Problem statement: Work through the records below and tally every line containing "polar". Reply with the total alone.

### Information supplied ###

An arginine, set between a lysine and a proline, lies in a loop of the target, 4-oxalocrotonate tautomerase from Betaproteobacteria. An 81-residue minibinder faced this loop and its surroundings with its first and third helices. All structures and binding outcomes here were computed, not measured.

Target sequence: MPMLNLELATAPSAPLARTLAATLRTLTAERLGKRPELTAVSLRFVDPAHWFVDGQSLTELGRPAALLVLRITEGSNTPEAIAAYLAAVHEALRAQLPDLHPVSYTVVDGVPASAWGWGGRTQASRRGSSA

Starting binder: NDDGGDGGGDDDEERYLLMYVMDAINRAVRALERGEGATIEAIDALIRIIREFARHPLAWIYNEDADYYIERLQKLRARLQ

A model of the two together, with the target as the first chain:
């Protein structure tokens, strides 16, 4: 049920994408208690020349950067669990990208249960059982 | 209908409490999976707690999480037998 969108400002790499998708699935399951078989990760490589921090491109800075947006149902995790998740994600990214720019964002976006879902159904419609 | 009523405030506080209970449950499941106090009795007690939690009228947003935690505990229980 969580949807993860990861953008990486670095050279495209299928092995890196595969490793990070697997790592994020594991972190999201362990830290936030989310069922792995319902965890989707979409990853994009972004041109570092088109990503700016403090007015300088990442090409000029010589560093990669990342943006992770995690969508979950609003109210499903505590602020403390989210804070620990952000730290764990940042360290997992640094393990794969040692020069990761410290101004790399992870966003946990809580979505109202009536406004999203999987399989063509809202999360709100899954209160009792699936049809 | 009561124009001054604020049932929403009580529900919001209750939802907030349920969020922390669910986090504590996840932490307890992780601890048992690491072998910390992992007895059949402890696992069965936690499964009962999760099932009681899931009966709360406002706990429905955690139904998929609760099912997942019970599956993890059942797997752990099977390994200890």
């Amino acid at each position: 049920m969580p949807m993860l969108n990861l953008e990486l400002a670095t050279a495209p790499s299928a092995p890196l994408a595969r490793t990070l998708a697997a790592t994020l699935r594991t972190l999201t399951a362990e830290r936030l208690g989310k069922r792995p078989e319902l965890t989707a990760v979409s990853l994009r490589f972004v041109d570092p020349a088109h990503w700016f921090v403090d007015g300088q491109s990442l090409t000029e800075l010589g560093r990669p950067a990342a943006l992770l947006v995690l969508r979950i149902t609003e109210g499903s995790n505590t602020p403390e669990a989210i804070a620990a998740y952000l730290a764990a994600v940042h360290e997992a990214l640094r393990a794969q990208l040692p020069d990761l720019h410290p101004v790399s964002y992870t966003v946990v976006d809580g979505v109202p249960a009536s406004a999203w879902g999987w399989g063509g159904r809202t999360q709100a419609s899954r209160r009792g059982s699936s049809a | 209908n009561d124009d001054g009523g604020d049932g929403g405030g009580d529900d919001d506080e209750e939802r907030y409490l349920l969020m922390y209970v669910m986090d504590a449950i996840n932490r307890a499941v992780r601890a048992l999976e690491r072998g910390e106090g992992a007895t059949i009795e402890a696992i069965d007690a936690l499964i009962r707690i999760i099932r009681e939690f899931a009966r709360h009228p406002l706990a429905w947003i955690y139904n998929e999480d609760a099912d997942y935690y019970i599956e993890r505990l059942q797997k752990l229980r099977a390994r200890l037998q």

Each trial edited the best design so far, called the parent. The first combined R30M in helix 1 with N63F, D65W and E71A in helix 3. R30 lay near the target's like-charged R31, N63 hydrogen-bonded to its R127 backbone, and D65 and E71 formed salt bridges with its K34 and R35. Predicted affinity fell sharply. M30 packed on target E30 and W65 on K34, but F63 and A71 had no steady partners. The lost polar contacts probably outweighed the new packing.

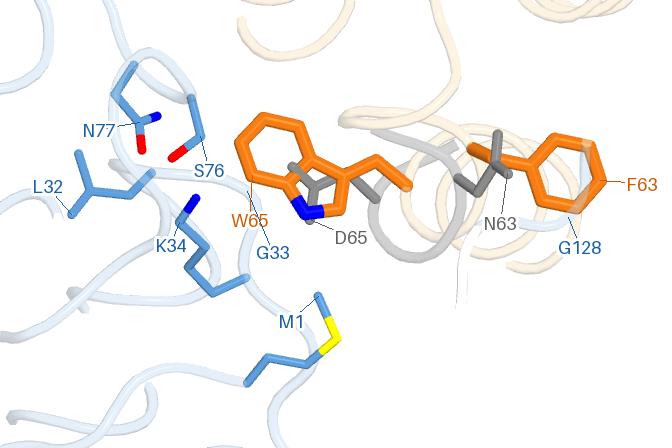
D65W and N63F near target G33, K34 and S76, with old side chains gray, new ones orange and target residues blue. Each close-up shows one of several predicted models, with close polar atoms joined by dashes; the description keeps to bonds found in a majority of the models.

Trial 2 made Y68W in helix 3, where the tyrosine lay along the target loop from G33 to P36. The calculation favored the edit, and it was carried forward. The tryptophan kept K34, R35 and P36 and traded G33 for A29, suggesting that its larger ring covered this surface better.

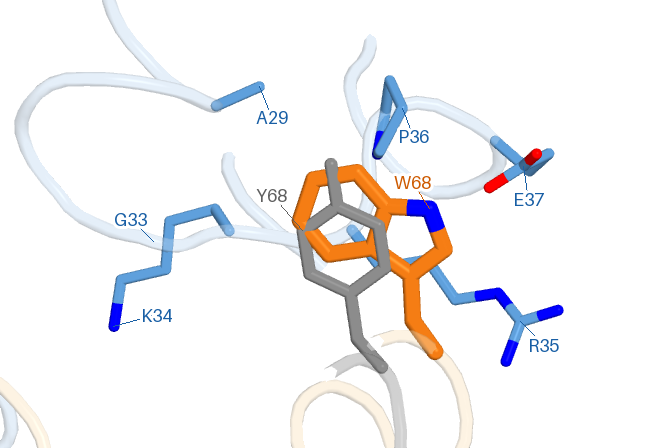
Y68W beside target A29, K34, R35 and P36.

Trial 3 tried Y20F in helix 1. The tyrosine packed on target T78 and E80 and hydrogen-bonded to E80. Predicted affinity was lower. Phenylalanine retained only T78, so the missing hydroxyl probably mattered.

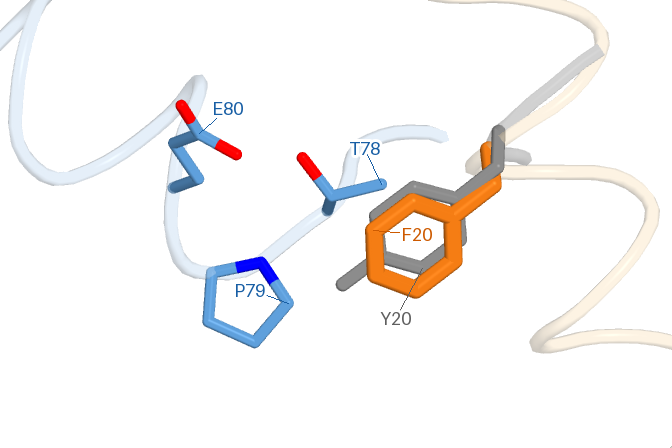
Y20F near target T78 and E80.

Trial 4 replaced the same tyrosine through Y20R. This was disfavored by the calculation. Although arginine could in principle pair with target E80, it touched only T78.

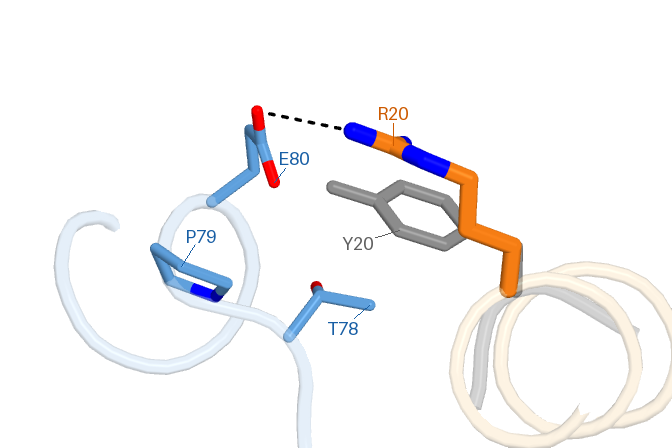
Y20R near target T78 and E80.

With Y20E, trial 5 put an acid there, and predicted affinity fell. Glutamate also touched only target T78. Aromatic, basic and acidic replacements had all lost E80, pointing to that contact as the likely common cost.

###

Written answer: 2